Das Besondere: Du kannst Sprache und Tastatur im selben Session mischen. Mal tippst du, mal sprichst du. Das klingt simpel, aber in der Praxis macht es einen grossen Unterschied. Vor allem bei Reviews, wo du dich durch Code scrollst und nebenbei Anweisungen gibst.
Schrittweiser Rollout
Aktuell haben etwa 5 Prozent der Nutzer Zugang. Anthropic-Ingenieur Thariq Shihipar hat angekuendigt, dass der Rollout in Stufen erweitert wird. Unterstuetzt werden vorerst macOS und Windows – Linux kommt spaeter.
Warum das wichtig ist
Claude Code hat sich in den letzten Monaten vom Nischentool zum ernsthaften Entwicklerwerkzeug gemausert. Der Run-Rate-Umsatz hat laut Anthropic 2,5 Milliarden Dollar ueberschritten – mehr als doppelt so viel wie Anfang 2026. Die woechentlichen aktiven Nutzer haben sich seit Januar verdoppelt.

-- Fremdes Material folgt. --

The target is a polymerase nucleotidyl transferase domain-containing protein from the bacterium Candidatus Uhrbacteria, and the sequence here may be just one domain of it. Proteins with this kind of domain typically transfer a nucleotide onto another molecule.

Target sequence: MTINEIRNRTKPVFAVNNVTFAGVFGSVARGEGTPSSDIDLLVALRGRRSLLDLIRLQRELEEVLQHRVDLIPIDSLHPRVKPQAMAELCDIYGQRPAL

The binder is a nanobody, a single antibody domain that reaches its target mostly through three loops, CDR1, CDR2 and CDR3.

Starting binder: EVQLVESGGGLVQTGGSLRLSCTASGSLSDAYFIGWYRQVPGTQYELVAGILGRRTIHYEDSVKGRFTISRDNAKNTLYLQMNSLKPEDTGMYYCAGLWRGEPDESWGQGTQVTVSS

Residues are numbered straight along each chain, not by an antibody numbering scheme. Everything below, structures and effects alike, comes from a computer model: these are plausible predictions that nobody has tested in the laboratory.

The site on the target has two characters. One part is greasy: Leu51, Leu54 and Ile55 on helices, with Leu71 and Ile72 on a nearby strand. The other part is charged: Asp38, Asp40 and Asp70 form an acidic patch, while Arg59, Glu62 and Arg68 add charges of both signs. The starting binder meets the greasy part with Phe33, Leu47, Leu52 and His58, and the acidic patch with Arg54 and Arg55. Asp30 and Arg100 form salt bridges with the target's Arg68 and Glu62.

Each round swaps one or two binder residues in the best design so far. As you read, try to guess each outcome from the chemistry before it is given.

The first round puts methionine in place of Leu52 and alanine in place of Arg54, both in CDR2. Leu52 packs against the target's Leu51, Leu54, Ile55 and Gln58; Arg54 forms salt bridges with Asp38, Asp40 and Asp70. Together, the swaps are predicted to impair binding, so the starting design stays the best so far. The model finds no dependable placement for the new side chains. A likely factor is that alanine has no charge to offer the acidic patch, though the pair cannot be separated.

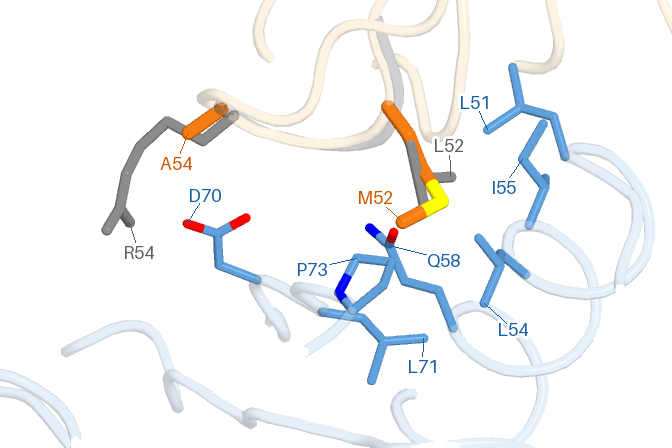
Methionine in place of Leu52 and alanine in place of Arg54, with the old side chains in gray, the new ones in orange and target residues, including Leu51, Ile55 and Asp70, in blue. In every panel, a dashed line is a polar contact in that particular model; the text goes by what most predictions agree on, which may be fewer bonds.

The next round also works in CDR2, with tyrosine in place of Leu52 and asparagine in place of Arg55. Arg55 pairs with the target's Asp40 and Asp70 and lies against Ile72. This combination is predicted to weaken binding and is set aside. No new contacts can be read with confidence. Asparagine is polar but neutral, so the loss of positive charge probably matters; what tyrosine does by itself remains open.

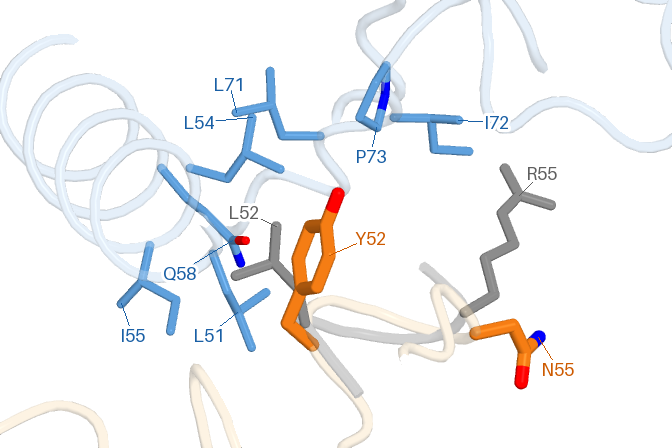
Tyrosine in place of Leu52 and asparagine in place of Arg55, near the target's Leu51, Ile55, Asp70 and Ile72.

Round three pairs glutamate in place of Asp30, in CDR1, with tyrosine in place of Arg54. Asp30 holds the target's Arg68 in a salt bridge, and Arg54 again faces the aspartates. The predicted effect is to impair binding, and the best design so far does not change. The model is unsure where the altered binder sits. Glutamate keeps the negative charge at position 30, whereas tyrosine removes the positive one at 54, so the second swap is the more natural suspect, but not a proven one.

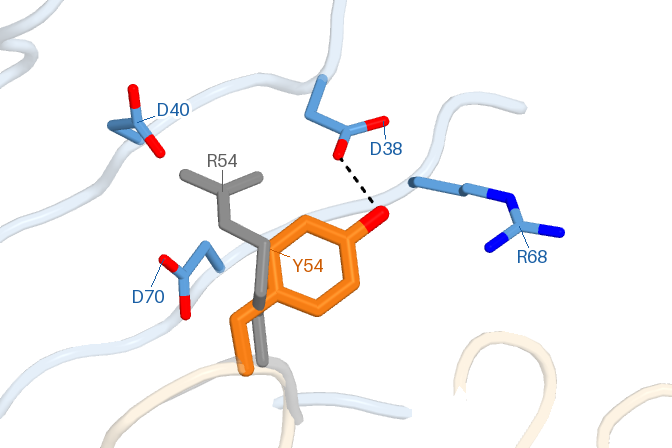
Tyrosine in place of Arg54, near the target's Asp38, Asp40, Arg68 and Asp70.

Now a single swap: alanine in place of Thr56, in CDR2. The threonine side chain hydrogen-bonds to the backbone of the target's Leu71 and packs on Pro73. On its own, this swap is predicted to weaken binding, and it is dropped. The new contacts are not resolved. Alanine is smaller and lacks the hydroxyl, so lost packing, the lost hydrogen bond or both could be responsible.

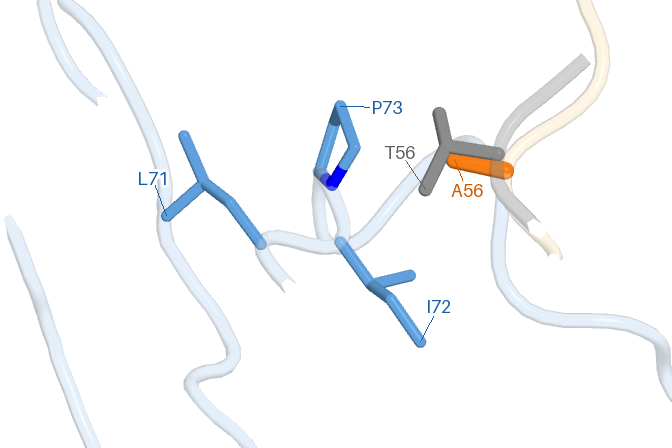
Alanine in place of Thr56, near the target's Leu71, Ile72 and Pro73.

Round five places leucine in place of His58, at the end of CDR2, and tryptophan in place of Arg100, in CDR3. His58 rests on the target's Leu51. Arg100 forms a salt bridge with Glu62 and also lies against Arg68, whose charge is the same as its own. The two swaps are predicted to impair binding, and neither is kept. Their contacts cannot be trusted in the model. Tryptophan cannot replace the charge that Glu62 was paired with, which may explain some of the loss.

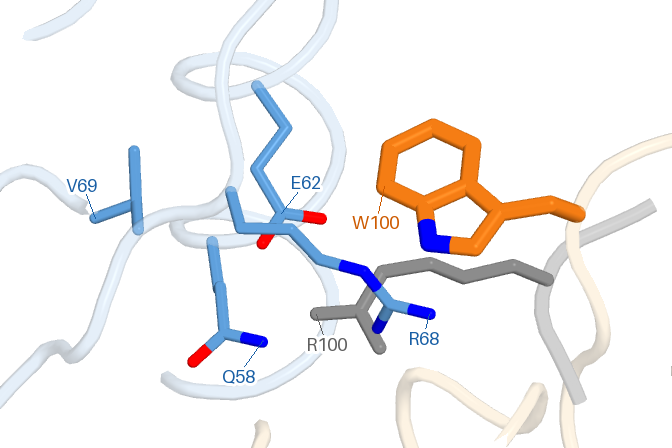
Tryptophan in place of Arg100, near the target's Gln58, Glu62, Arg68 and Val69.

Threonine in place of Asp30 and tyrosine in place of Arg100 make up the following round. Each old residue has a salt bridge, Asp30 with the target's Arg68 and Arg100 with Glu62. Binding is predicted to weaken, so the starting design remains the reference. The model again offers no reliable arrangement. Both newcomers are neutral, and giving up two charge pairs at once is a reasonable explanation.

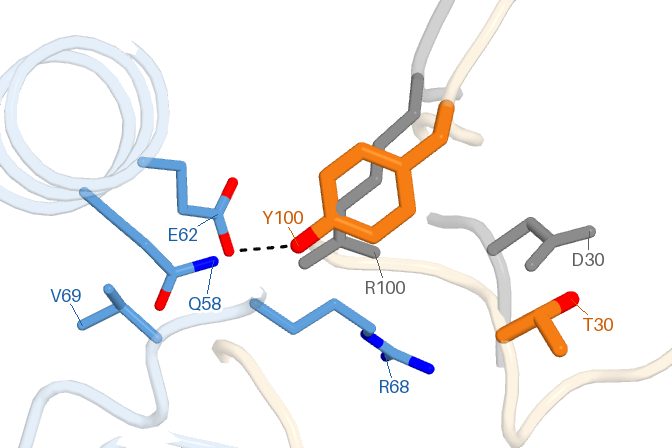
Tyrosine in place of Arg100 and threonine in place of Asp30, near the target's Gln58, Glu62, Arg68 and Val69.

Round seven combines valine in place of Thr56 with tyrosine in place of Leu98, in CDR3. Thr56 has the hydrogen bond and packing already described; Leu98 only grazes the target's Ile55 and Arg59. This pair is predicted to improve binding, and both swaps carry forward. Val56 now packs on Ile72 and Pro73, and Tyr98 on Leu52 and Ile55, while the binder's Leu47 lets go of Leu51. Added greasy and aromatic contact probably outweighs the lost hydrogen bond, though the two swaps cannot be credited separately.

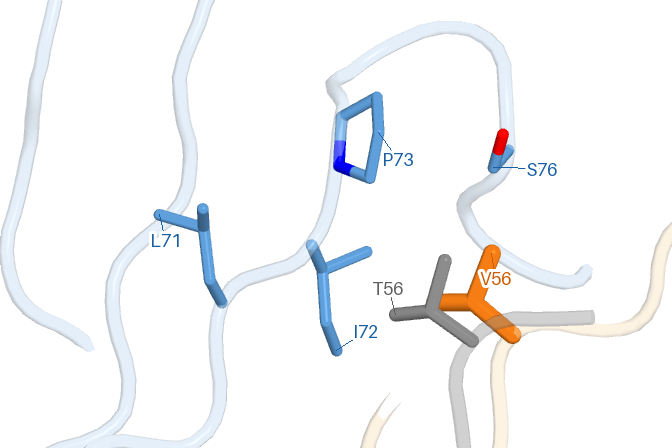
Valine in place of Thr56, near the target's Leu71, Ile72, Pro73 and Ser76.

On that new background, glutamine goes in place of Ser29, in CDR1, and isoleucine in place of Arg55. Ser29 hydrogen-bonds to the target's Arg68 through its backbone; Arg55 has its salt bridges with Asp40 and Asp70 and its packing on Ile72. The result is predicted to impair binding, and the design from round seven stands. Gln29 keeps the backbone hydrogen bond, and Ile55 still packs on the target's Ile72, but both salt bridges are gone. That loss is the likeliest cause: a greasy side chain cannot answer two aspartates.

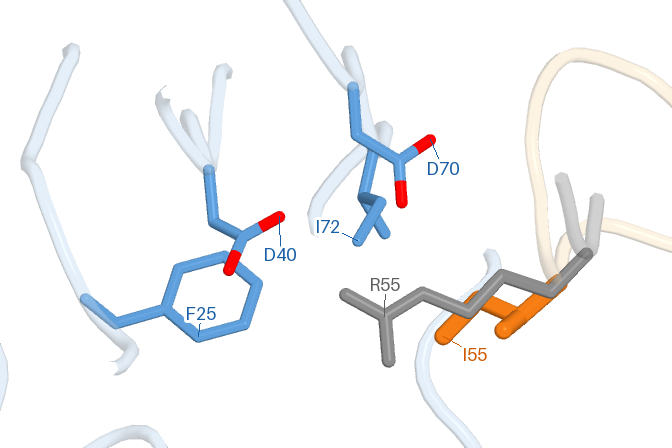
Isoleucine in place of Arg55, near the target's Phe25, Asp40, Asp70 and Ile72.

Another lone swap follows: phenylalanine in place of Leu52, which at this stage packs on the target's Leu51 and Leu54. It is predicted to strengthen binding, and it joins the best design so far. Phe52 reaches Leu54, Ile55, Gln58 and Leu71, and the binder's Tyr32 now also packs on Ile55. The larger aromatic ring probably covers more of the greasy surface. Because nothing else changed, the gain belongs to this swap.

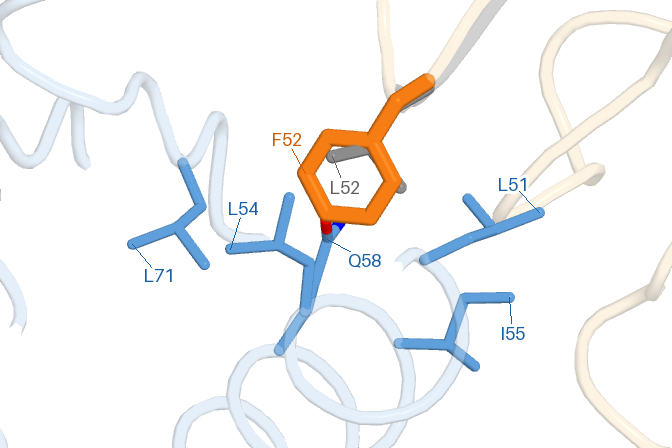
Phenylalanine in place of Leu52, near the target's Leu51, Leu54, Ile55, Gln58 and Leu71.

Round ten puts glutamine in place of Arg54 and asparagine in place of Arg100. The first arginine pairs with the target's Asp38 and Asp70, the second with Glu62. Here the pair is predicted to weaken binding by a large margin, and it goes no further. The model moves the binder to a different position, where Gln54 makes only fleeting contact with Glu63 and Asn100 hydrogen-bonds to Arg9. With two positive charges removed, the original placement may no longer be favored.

Voice Mode ist der naechste logische Schritt. Statt zwischen Terminal und Dokumentation hin- und herzuwechseln, sagst du einfach, was du brauchst. Erste Analysen sprechen von einer bis zu 3,7-fachen Beschleunigung bestimmter Workflows.
Meine Einschaetzung
Ich bin gespannt, wie sich das im Alltag anfuehlt. Die Idee, Code-Reviews per Sprache zu machen, hat etwas Befreiendes. Aber ich bin auch realistisch: Voice-Interfaces haben eine lange Geschichte des ‘fast gut genug’. Wenn Anthropic die Erkennungsqualitaet hinbekommt, koennte das allerdings ein Game-Changer werden – besonders fuer laengere Coding-Sessions, bei denen die Haende irgendwann muede werden.